Department of Psychology, University of Saskatchewan, 9 Campus Drive, Saskatoon, SK S7N 5A5, Canada.
J Stroke Cerebrovasc Dis. 2021 Mar;30(3):105593. doi: 10.1016/j.jstrokecerebrovasdis.2020.105593. Epub 2021 Jan 9.
We report a 61-year-old woman who developed left hemiparesis following a right frontal stroke. She underwent rehabilitation and regained function of the left side of her body. Three years after her first stroke, she developed a large left subdural hematoma and again presented with left hemiparesis.
Prior to the cranioplasty, an fMRI scan involving left and right hand movement, arm movement, and foot peddling were conducted in order to determine whether the patient showed ipsilateral activation for the motor tasks, thus explaining the left hemiparesis following the left subdural hematoma. Diffusion tensor imaging (DTI) tractography was also collected to visualize the motor and sensory tracts.
The fMRI results revealed activation in the expected contralateral left primary motor cortex (M1) for the right-sided motor tasks, and bilateral M1 activation for the left-sided motor tasks. Intraoperative neurophysiology confirmed these findings, whereby electromyography revealed left-sided (i.e., ipsilateral) responses for four of the five electrode locations. The DTI results indicated that the corticospinal tracts and spinothalamic tracts were within normal limits and showed no displacement or disorganization.
These results suggest that there may have been reorganization of the M1 following her initial stroke, and that the left hemisphere may have become involved in moving the left side of the body thereby leading to left hemiparesis following the left subdural hematoma. The findings suggest that cortical reorganization may occur in stroke patients recovering from hemiparesis, and specifically, that components of motor processing subserved by M1 may be taken over by ipsilateral regions.
我们报告了一例 61 岁女性,在右侧额叶卒中后出现左侧偏瘫。她接受了康复治疗,恢复了左侧身体的功能。首次卒中 3 年后,她发生了较大的左侧硬膜下血肿,再次出现左侧偏瘫。

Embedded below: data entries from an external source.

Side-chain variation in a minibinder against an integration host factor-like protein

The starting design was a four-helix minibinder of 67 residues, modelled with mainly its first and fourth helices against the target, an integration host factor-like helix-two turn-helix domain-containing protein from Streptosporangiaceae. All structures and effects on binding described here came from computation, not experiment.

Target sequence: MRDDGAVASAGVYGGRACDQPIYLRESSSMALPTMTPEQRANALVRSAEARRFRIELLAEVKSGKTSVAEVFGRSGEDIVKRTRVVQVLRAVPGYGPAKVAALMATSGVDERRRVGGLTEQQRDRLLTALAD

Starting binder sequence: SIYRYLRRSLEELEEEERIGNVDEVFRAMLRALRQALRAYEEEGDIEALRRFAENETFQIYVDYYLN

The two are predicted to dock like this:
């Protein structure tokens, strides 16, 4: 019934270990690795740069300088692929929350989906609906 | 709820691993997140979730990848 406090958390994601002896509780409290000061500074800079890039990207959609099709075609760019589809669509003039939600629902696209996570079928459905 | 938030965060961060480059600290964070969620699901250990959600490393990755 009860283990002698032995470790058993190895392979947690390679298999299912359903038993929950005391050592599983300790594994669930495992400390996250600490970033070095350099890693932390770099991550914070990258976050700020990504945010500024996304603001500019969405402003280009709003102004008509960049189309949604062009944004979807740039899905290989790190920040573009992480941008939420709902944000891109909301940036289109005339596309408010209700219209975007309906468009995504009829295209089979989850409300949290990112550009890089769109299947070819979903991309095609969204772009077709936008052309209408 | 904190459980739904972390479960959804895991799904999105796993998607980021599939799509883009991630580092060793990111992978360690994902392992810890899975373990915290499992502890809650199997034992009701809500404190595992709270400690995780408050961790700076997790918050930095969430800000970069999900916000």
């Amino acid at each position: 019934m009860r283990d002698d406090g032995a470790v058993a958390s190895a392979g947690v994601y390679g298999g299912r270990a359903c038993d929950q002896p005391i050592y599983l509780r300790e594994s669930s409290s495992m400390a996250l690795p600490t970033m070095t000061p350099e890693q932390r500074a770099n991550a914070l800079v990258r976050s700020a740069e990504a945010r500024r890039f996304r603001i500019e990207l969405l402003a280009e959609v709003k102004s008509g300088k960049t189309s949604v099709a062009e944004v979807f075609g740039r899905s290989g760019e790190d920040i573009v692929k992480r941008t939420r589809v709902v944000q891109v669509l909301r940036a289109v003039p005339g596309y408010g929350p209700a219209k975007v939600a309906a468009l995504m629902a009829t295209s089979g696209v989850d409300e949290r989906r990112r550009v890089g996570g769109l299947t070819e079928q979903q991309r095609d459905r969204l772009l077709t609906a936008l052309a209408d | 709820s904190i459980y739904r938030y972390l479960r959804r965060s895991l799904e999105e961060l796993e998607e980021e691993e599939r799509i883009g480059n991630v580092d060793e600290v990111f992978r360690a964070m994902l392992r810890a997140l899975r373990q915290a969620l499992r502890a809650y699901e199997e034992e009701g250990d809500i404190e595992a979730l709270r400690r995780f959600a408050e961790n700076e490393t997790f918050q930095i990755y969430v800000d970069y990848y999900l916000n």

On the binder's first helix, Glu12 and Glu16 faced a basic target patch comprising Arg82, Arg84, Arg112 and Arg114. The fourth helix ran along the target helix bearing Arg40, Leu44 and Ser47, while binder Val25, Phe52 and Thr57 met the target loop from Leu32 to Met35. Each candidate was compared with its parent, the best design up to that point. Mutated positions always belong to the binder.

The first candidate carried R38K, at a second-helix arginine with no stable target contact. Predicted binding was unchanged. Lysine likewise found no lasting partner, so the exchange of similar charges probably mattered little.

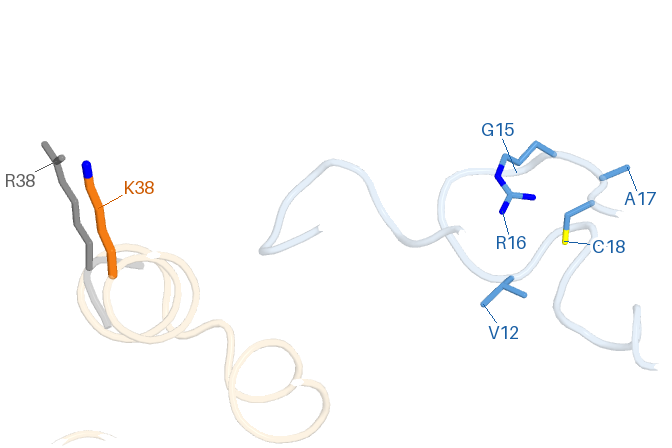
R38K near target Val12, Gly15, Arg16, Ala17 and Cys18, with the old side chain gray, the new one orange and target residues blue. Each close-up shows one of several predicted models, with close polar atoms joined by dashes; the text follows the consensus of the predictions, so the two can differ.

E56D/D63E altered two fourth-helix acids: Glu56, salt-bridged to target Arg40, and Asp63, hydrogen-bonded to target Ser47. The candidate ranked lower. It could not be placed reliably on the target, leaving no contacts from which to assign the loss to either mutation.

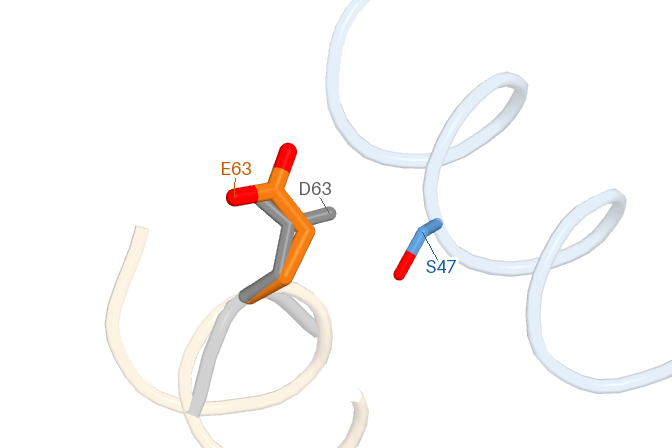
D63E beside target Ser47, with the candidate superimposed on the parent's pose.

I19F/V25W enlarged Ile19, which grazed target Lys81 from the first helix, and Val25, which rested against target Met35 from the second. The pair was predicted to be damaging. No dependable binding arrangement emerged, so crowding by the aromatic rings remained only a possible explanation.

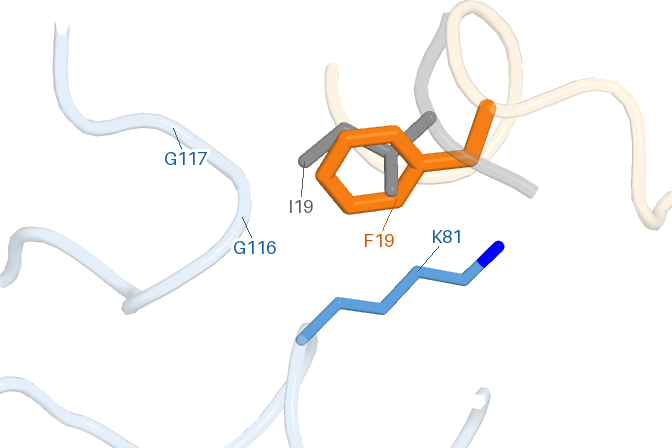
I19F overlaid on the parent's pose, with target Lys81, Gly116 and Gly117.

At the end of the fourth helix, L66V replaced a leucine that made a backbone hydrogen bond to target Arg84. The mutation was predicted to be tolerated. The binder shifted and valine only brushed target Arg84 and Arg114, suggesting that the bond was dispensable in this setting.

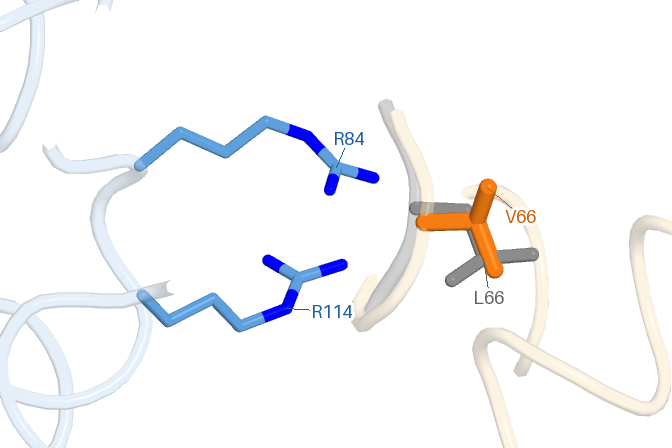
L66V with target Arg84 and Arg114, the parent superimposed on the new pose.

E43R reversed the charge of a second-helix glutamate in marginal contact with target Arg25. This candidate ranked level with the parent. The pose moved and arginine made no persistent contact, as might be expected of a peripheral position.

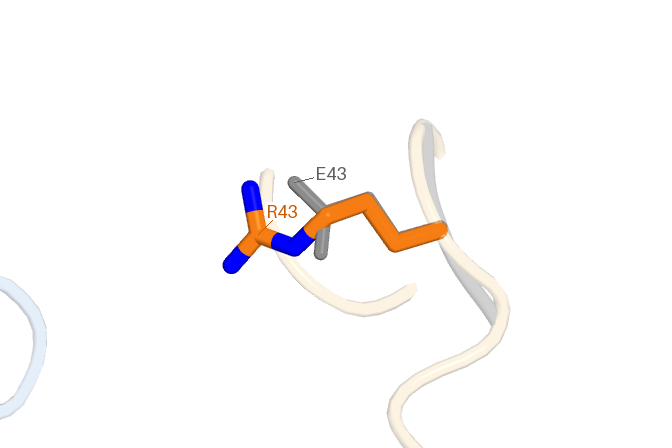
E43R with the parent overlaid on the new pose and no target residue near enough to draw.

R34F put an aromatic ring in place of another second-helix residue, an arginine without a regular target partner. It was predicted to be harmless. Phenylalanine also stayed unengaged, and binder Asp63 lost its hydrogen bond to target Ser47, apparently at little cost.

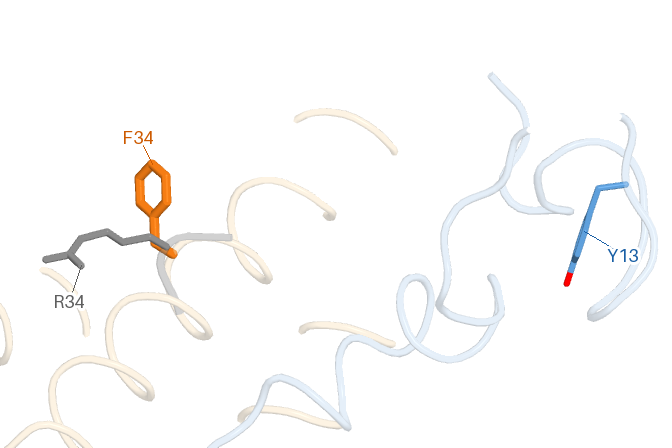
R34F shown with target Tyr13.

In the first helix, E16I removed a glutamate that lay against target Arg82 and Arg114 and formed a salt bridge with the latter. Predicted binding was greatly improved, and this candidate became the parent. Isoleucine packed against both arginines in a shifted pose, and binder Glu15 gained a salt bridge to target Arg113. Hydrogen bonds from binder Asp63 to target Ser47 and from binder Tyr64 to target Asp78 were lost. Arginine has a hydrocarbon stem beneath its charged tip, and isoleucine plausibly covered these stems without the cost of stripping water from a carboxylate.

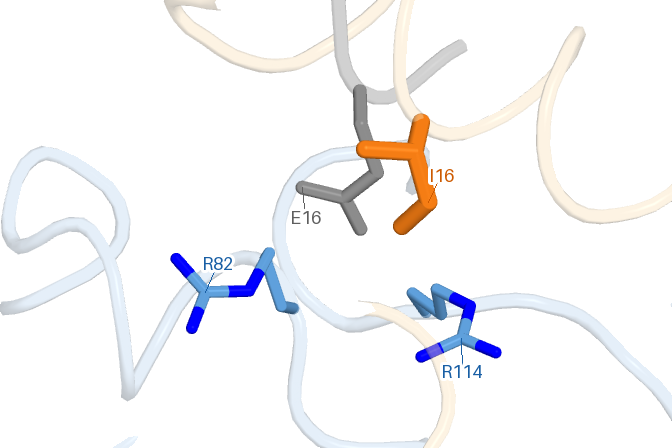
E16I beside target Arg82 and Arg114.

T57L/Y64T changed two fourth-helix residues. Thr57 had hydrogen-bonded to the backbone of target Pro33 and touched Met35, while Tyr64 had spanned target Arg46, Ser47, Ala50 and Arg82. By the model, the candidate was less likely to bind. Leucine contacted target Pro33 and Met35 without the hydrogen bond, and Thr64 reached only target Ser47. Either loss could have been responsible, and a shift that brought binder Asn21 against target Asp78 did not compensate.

在颅骨成形术前,进行了 fMRI 扫描,包括左手和右手运动、手臂运动和脚踏运动,以确定患者在运动任务中是否表现出同侧激活,从而解释左硬膜下血肿后出现的左侧偏瘫。还收集了弥散张量成像(DTI)轨迹图,以可视化运动和感觉束。
fMRI 结果显示,右侧运动任务时预期的对侧左初级运动皮层(M1)有激活,左侧运动任务时双侧 M1 有激活。术中神经生理学证实了这些发现,肌电图显示 5 个电极位置中的 4 个位置有左侧(即同侧)反应。DTI 结果表明皮质脊髓束和脊髓丘脑束在正常范围内,没有移位或紊乱。
这些结果表明,在她首次卒中后,M1 可能发生了重组,左半球可能参与了左侧身体的运动,从而导致左硬膜下血肿后出现左侧偏瘫。这些发现表明皮质重组可能发生在偏瘫恢复的卒中患者中,特别是 M1 所支配的运动处理成分可能被同侧区域接管。